Le dimanche 31 août, le Président béninois, Patrice Talon, a fait d’une réalité, ce qui était considéré jusqu’à présent comme une vue de l’esprit, un bluff. La majorité présidentielle, composée de l’Union Progressiste pour le Renouveau et le Bloc Républicain, a désigné son candidat à l’élection présidentielle du 12 avril 2026. Il s’agit de Romuald Wadagni, ministre d’Etat, chargé de l’Économie, des Finances et de la Coopération depuis 2016, donc dès l’arrivé de Talon au pouvoir.

C’est un fidèle parmi les fidèles du Président béninois. Ce brillant expert-comptable, diplômé des Universités françaises et de l’Université américaine de Harvard, a été l’un des principaux artisans de l’élection de Patrice Talon avant de devenir l’architecte de toutes les réformes économiques et financières du pays. On lui doit aussi le développement des nombreuses infrastructures des années Talon.

La désignation de Romuald Wadagni pour défendre les couleurs de la majorité présidentielle met fin à une longue période d’expectative alimentée par les promesses du chef de l’Etat de ne pas briquer un troisième mandat. De tels engagements pris çà et là, en Afrique, sont régulièrement reniés par ceux-là mêmes auxquels ils devraient s’imposer. Nombreux ont donc été les incrédules et les dubitatifs face à ses promesses.

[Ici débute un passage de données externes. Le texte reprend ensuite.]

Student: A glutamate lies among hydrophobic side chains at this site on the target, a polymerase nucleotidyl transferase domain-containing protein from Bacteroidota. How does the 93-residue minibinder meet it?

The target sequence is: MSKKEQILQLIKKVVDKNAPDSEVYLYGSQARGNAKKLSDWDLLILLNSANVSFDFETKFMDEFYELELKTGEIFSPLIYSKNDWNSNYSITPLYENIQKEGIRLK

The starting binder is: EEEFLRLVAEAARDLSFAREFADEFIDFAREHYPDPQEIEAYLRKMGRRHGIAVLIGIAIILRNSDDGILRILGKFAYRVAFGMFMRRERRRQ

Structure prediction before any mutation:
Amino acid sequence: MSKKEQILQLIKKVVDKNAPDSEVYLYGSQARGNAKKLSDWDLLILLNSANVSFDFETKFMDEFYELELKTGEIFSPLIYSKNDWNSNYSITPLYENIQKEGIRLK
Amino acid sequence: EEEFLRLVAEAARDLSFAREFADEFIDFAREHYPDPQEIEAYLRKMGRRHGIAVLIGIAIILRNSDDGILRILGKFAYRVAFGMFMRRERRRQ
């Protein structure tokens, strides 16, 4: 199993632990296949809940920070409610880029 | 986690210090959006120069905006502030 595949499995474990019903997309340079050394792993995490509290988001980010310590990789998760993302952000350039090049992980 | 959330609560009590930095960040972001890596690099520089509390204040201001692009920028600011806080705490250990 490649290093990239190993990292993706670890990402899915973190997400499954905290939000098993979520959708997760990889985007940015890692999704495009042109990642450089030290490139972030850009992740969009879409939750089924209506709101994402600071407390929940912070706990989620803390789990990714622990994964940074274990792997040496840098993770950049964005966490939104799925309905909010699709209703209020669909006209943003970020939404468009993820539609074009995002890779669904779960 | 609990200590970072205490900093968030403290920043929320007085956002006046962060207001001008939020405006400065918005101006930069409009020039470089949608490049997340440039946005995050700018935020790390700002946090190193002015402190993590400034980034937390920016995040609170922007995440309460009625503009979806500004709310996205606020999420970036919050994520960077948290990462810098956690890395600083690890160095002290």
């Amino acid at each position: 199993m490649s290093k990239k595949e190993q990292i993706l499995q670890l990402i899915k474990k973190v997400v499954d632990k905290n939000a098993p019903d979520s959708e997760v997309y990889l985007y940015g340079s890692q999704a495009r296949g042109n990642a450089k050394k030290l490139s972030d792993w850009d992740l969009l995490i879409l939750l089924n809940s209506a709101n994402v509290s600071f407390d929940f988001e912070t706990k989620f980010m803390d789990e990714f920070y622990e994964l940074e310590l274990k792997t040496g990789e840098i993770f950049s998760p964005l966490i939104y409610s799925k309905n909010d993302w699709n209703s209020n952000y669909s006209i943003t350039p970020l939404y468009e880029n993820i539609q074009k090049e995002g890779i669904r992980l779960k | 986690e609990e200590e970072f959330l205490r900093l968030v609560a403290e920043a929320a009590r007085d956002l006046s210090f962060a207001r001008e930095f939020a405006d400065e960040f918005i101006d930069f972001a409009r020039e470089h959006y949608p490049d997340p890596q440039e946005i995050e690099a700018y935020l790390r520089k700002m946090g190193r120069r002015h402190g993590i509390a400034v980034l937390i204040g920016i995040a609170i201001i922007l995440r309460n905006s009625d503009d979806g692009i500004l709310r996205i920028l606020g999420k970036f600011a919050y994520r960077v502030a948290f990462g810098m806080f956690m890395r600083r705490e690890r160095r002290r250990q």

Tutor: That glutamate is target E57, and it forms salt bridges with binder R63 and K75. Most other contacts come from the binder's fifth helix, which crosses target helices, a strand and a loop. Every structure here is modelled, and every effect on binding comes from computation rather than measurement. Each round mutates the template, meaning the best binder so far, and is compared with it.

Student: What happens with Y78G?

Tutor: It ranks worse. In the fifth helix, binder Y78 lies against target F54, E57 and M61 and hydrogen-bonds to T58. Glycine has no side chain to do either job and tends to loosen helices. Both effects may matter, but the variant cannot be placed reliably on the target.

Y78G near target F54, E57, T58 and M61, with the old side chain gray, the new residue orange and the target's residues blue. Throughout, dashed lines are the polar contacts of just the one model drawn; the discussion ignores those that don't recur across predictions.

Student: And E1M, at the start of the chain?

La déclaration de la majorité a sans doute fait l’effet d’une agréable surprise dans l’opposition mais aussi dans tout le Bénin, voire partout en Afrique. Il suffit d’observer ce qui se passe actuellement en côte d’Ivoire pour comprendre l’émoi né du respect par le Président Talon de la parole donnée.

Ouattara, l’anti-Talon

Sur les berges de la Lagune Ebrié, le Président Alassane Ouattara n’a de cesse de tergiverser sur ses intentions électorales et de ruser avec les textes juridiques (code électoral, liste électorale, constitution) pour s’éterniser au pouvoir. Lui, il n’a que faire de la parole donnée. En effet, il a plus d’une fois pris l’engagement de ne plus briguer de mandat, compte tenu de son âge. Mais il s’est aussitôt déjugé en arguant des raisons fallacieuses (décès des dauphins). Il est l’anti-Talon.

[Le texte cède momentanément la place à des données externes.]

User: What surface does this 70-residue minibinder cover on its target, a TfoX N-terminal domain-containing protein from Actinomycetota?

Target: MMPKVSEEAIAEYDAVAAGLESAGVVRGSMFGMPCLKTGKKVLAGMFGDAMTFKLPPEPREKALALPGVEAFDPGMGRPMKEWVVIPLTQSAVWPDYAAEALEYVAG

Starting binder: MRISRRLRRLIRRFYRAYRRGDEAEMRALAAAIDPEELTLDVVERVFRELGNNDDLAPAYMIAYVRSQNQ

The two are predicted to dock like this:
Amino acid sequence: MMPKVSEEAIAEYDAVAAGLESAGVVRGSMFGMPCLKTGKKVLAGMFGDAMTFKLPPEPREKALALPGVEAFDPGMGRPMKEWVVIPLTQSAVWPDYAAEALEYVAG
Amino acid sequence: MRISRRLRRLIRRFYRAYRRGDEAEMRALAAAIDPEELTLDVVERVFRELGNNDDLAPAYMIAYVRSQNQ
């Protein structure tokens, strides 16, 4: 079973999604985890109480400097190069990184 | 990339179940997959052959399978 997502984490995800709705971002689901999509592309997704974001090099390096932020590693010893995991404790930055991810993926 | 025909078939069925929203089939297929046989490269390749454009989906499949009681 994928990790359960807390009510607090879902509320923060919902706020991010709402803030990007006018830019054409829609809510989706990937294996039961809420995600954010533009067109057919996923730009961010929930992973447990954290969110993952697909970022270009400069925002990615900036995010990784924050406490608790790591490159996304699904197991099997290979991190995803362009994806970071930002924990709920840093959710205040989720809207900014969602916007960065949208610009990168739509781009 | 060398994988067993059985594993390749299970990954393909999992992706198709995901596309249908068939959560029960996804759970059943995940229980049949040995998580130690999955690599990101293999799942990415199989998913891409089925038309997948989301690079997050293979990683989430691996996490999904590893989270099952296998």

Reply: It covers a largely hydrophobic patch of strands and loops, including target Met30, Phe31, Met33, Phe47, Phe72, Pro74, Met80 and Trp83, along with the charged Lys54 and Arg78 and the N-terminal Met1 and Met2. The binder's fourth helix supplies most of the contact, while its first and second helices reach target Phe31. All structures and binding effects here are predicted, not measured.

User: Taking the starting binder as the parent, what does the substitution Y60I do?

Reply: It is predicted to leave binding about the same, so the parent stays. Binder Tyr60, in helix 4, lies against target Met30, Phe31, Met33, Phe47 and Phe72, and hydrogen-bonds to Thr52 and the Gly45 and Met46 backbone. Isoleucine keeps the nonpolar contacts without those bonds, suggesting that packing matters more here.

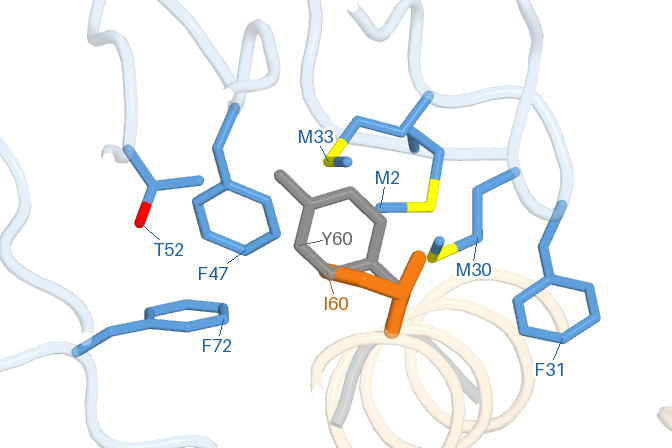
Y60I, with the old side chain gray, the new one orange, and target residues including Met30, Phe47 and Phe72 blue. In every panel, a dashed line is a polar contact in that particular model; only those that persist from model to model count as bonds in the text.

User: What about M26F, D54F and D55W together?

La posture du Président béninois est un véritable faisceau lumineux de démocratie dans d’épaisses ténèbres d’obscurantisme. Elle réjouit les démocrates africains qui demeurent confiants qu’elle inspirera d’autres dirigeants africains et contribuera à la promotion et à l’enracinement de la démocratie en Afrique. Aujourd’hui, force est d’admettre qu’on n’est encore bien loin d’avoir doté nos États d’une solide culture démocratique, imprimé à nos pratiques politiques des habitudes démocratiques. L’exemple du Bénin reste et restera encore pendant longtemps isolé. Des émules, il en fera certainement peu. Même Madiba n’en a quasiment pas fait, en dépit de l’éclat de son exemple. Au Togo, pays voisin, n’a-t-on pas assisté à une succession dynastique du pouvoir ?

On peut craindre que le choix de Wadagni par un comité restreint ne suscite frustration et aigreur dans la majorité présidentielle qui peut éclater et fournir à Patrice Talon un alibi pour revenir sur sa décision.